The so-called Zimbillionaires
Yeah like the influx of gold and silver from the Americas shook the European economy in the 17th century:
That explains why our economy is so shaken today!
This level of inflation amounts to 1.2% per year compounded, a relatively low inflation rate for modern-day standards, but rather high given the monetary policy in place in the 16th century.
But think of the gold cable connectors.
Monster Cable would have to find a new, useless luxury connection material. Platinum plated HDMI with carbon fiber strain relief boots.
#dontlookup
This would be useful for tech reasons I think. Isn’t gold a better conductor than copper?
Everyone being a billionaire is the same as no one being a billionaire.
Like I told the VP who marked every single email as High Importance…when everything is important, nothing is important
I hope palladium and other PGM become worthless so catalyst converters are ok to own
You just want to keep your stolen converters ;)
Convert Deez nuts
Look up a movie called “Don’t look up” which has a similar story regarding a situation like this. I’ll say human greed has no bounds.

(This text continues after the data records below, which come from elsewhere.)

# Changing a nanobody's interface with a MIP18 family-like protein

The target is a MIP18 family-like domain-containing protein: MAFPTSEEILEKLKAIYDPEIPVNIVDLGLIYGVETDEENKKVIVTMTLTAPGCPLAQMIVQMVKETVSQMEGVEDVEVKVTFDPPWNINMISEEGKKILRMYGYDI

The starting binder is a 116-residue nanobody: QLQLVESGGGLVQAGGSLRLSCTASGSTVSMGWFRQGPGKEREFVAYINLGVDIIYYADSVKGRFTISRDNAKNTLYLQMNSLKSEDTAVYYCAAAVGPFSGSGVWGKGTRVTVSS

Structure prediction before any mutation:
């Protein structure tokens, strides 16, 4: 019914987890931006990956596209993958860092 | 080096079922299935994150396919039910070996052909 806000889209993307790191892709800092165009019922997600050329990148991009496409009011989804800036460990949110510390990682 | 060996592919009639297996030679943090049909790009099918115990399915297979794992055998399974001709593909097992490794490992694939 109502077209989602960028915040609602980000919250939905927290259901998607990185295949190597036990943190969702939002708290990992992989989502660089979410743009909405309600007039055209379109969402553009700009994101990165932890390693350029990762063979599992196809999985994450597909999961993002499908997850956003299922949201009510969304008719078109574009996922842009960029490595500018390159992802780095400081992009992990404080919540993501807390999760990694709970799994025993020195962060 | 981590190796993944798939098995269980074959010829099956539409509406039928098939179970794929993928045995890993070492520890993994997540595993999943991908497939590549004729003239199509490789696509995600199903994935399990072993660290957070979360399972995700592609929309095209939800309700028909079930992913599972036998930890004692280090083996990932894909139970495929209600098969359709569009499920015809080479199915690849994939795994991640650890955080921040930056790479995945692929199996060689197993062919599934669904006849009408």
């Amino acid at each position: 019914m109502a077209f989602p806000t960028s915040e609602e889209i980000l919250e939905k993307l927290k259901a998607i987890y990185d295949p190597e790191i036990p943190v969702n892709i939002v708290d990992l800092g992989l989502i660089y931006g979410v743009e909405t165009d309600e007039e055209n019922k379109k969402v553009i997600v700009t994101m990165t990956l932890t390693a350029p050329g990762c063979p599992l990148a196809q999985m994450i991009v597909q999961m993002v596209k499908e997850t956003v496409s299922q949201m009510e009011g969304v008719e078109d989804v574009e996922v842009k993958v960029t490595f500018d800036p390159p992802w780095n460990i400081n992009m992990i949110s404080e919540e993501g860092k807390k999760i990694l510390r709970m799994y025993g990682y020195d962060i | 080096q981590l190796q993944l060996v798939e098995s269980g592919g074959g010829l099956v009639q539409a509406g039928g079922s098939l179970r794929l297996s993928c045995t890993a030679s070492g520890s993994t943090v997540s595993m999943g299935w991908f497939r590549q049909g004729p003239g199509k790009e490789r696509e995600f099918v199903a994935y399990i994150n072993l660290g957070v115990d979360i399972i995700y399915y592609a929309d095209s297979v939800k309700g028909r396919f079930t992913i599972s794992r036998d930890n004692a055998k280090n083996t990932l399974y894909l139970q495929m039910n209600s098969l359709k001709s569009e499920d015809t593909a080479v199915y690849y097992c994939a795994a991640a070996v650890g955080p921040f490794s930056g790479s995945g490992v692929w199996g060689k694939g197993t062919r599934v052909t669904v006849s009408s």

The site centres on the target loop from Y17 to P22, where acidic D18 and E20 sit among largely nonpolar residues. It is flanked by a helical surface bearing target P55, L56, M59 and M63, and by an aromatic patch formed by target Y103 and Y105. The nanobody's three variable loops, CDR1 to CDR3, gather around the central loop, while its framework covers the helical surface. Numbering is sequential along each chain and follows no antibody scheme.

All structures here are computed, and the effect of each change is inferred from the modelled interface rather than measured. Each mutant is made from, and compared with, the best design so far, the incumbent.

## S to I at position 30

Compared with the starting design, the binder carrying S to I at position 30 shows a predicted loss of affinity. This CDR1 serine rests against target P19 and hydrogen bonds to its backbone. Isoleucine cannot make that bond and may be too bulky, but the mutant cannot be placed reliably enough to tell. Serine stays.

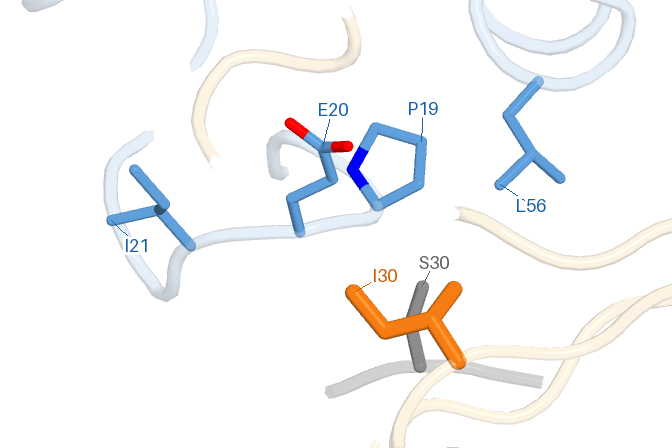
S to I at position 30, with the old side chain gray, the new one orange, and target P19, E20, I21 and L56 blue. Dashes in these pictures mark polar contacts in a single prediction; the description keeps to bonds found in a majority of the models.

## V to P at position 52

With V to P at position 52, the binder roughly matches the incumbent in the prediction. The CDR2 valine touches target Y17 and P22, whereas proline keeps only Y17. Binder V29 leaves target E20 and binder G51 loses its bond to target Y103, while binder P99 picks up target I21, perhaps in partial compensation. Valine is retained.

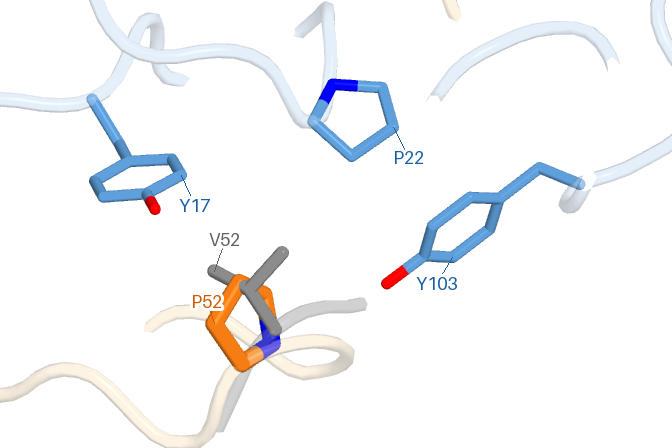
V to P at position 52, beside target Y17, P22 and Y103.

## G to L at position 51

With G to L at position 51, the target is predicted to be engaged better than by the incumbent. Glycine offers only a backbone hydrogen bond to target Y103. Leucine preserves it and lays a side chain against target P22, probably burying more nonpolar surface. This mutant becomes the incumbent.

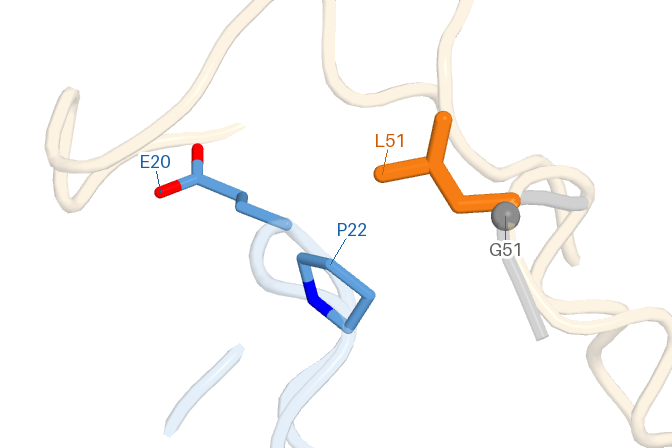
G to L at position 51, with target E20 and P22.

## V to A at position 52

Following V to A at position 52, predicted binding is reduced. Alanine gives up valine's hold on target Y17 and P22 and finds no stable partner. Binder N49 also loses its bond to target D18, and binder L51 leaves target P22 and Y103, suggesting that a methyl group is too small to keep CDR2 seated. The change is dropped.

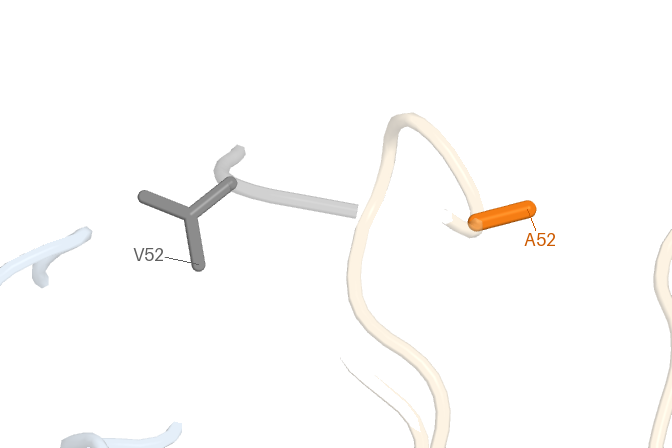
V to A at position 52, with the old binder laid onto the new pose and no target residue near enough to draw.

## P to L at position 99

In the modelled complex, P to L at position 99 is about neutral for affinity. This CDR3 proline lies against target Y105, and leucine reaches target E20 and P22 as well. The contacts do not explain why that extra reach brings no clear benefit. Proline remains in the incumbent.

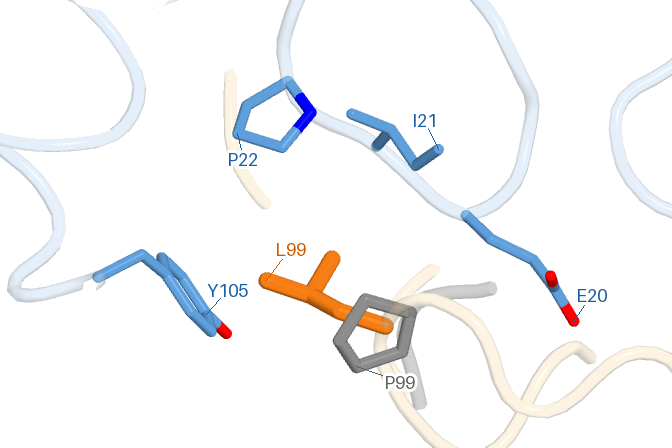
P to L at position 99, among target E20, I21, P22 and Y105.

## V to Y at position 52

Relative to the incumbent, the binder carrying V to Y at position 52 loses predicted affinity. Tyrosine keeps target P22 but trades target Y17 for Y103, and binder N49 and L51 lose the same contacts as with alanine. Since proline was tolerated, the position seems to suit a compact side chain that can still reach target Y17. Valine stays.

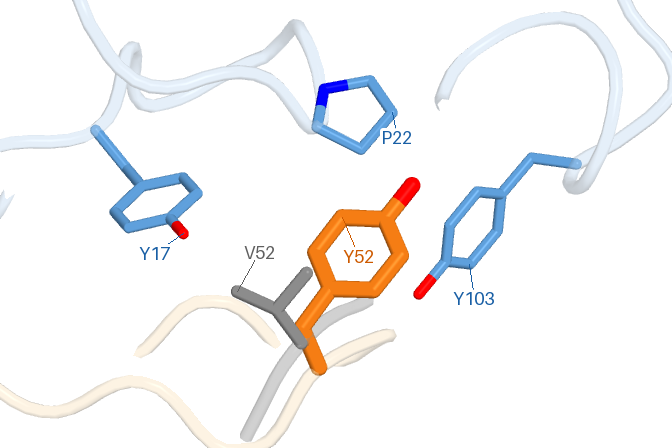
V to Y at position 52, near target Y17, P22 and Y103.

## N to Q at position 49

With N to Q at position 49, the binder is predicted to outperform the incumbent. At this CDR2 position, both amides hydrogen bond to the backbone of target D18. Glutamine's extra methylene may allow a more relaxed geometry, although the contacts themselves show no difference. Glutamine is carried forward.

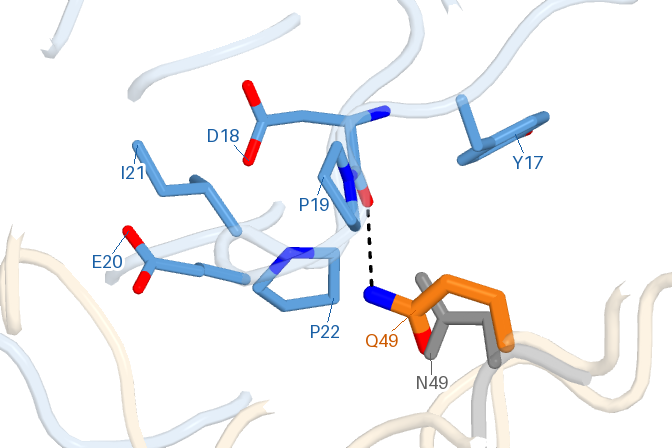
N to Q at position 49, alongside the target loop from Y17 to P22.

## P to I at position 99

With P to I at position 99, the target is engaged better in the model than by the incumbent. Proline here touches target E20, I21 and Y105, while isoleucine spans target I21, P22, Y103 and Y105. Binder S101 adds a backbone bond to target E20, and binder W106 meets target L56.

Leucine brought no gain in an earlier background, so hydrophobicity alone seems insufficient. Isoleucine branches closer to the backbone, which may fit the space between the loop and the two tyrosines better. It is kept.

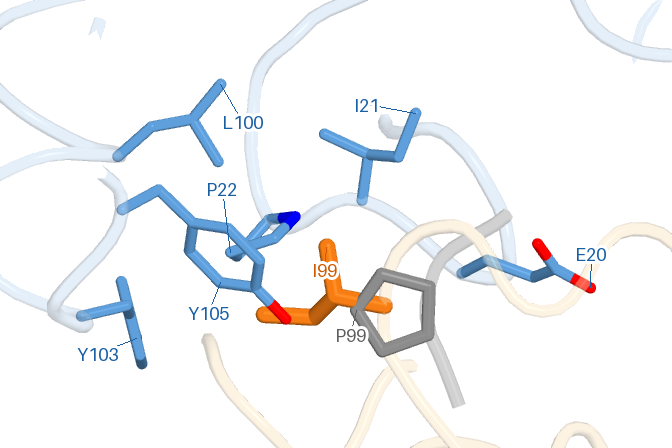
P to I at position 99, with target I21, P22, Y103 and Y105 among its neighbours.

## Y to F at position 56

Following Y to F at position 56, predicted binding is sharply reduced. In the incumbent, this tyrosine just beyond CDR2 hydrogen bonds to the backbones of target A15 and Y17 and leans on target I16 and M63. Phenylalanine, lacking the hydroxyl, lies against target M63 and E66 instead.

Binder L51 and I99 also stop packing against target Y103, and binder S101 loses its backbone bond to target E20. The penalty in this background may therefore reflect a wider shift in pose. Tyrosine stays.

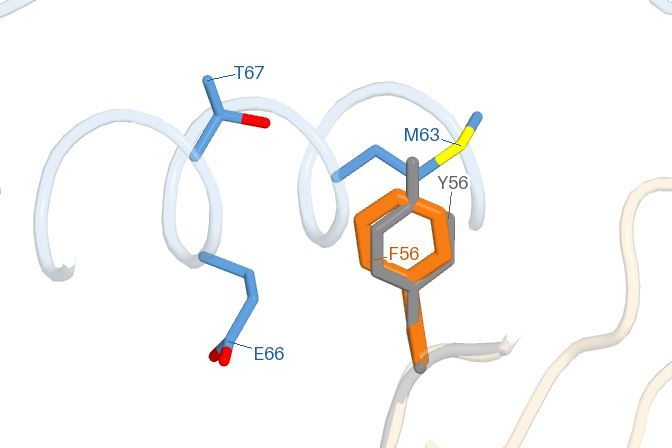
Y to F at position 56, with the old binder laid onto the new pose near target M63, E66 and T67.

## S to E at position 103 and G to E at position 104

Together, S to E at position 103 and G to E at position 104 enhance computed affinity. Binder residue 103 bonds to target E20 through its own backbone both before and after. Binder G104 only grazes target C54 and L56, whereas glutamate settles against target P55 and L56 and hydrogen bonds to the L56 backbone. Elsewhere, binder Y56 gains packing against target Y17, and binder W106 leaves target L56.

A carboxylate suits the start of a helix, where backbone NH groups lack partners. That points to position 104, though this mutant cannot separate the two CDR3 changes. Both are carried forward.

To be fair, that movie was about climate change, not really the asteroid
Tim apple fucked us good.
Making everyone on earth richer is how it’s supposed to work. Not like millionaires, more in the sense that gold is a resource that requires us to ration it in a sense, and we would be able to use the cheaper gold to make all lives better.
That an influx of gold wouldn’t do this is an indictment on our economic system.

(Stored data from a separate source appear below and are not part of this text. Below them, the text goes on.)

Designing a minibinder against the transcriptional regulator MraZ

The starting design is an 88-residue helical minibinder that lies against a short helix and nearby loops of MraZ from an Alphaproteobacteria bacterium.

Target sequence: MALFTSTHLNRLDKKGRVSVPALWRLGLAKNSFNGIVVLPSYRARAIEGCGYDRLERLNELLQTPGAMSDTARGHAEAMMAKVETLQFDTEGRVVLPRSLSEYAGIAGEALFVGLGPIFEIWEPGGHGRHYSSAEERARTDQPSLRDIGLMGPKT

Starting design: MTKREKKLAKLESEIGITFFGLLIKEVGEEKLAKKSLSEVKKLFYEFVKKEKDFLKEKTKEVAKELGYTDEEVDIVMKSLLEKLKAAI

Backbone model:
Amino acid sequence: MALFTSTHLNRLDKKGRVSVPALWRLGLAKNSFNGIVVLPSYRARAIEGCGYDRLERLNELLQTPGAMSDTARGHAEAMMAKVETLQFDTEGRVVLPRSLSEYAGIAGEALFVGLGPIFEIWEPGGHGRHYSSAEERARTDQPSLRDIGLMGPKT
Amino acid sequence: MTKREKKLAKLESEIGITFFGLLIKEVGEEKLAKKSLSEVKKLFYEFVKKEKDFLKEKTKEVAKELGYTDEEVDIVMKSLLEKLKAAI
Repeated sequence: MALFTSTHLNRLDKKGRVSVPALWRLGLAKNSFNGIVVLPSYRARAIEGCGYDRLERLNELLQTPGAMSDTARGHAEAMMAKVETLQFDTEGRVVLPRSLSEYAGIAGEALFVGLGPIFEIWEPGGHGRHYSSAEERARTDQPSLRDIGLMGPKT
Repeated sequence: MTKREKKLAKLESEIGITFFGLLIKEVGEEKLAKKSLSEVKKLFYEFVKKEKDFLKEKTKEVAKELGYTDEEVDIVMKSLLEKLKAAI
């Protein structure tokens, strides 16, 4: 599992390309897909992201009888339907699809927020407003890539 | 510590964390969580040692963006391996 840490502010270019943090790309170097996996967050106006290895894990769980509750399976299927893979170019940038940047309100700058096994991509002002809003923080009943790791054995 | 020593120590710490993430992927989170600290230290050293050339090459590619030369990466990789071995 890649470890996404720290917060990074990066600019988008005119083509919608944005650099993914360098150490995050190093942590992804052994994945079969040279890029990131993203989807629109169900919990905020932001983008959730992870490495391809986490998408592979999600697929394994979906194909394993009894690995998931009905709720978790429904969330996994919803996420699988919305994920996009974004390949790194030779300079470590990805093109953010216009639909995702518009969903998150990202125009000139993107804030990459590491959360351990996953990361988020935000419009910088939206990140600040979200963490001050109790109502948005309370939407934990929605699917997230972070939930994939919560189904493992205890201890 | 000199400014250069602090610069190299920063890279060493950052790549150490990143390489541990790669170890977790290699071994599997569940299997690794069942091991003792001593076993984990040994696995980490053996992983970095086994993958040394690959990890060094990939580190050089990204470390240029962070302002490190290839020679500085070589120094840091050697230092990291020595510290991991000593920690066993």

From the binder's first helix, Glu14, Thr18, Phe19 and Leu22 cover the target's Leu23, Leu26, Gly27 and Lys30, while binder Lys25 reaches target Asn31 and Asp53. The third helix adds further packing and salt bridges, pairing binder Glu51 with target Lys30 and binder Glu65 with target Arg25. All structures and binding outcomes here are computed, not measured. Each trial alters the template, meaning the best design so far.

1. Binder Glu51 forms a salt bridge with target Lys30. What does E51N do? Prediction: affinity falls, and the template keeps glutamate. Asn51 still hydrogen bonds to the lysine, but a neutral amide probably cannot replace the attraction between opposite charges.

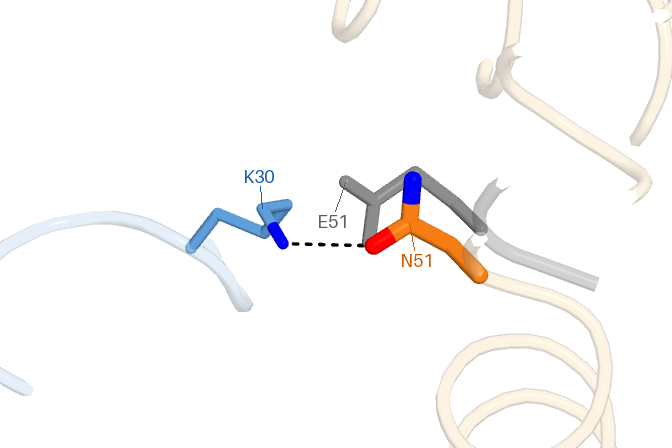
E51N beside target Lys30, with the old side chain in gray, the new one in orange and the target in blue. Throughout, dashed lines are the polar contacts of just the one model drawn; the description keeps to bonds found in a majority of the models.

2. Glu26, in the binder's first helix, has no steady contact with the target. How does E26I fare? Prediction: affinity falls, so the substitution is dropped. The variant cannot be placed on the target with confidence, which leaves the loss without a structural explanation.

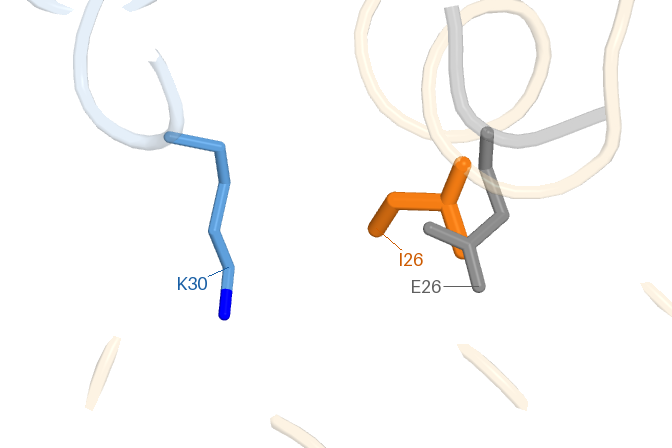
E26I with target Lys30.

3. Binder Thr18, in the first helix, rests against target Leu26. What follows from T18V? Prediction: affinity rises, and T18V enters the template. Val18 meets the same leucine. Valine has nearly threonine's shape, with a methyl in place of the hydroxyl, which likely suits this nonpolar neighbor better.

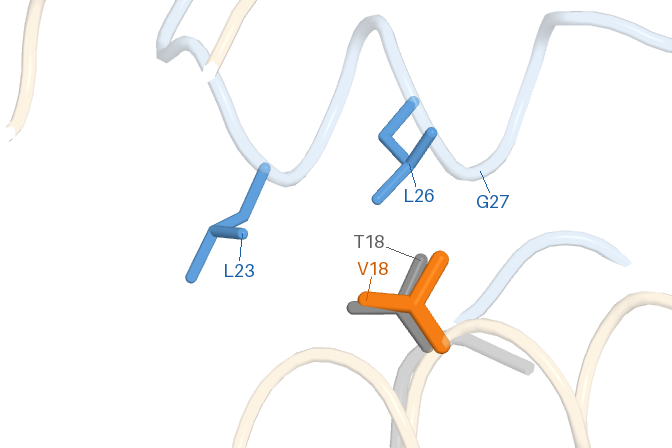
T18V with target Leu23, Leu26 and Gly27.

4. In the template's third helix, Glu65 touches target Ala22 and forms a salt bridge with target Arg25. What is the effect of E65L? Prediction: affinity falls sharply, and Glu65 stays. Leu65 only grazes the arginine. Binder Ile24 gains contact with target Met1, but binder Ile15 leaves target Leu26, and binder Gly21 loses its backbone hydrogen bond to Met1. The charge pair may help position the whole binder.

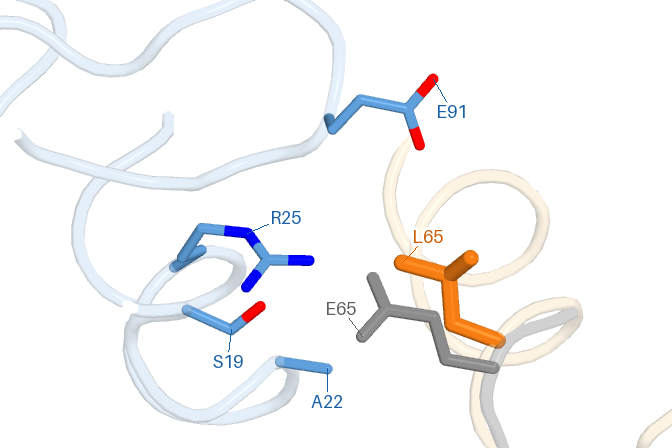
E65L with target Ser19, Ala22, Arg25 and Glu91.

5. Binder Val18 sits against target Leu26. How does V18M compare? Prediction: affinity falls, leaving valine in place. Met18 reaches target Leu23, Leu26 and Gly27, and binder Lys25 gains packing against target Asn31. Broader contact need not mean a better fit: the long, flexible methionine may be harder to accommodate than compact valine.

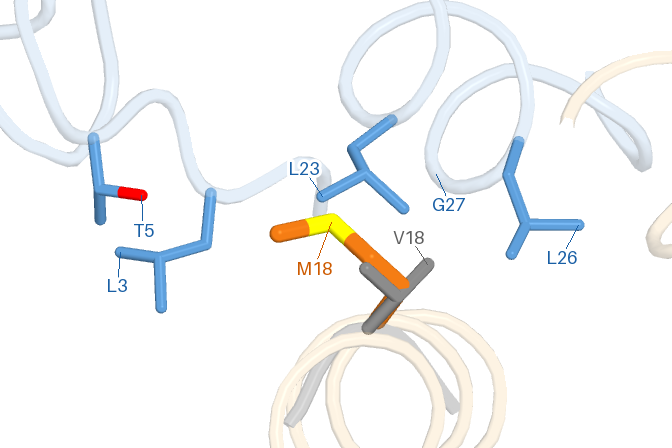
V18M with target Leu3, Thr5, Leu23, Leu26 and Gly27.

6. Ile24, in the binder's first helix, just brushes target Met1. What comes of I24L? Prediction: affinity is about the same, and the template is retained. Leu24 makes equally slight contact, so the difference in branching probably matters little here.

It would make gold cheaper and more abundant for sure. But that doesn’t really mean too much. Slightly cheaper electronics, much cheaper gold jewelry, and Trump can build an entire tower out of gold if he wants I guess. Gold is important, but suddenly having an order of magnitude more wouldn’t mean we’re all an order of magnitude better off.
But really someone pointed out that only part of that asteroid is gold and the total value was calculated using the value of all the different metals in there. Iron (boring, it’s not THAT expensive as is), iridium (quite important for electronics), etc. If we managed to bring that whole asteroid into orbit and actually share the spoils equally between nations, a lot of different things would be slightly cheaper to manufacture. Not sure the effect would be too noticeable in the end though. We have a tendency to manufacture more shit than we need so cheaper materials would just facilitate that.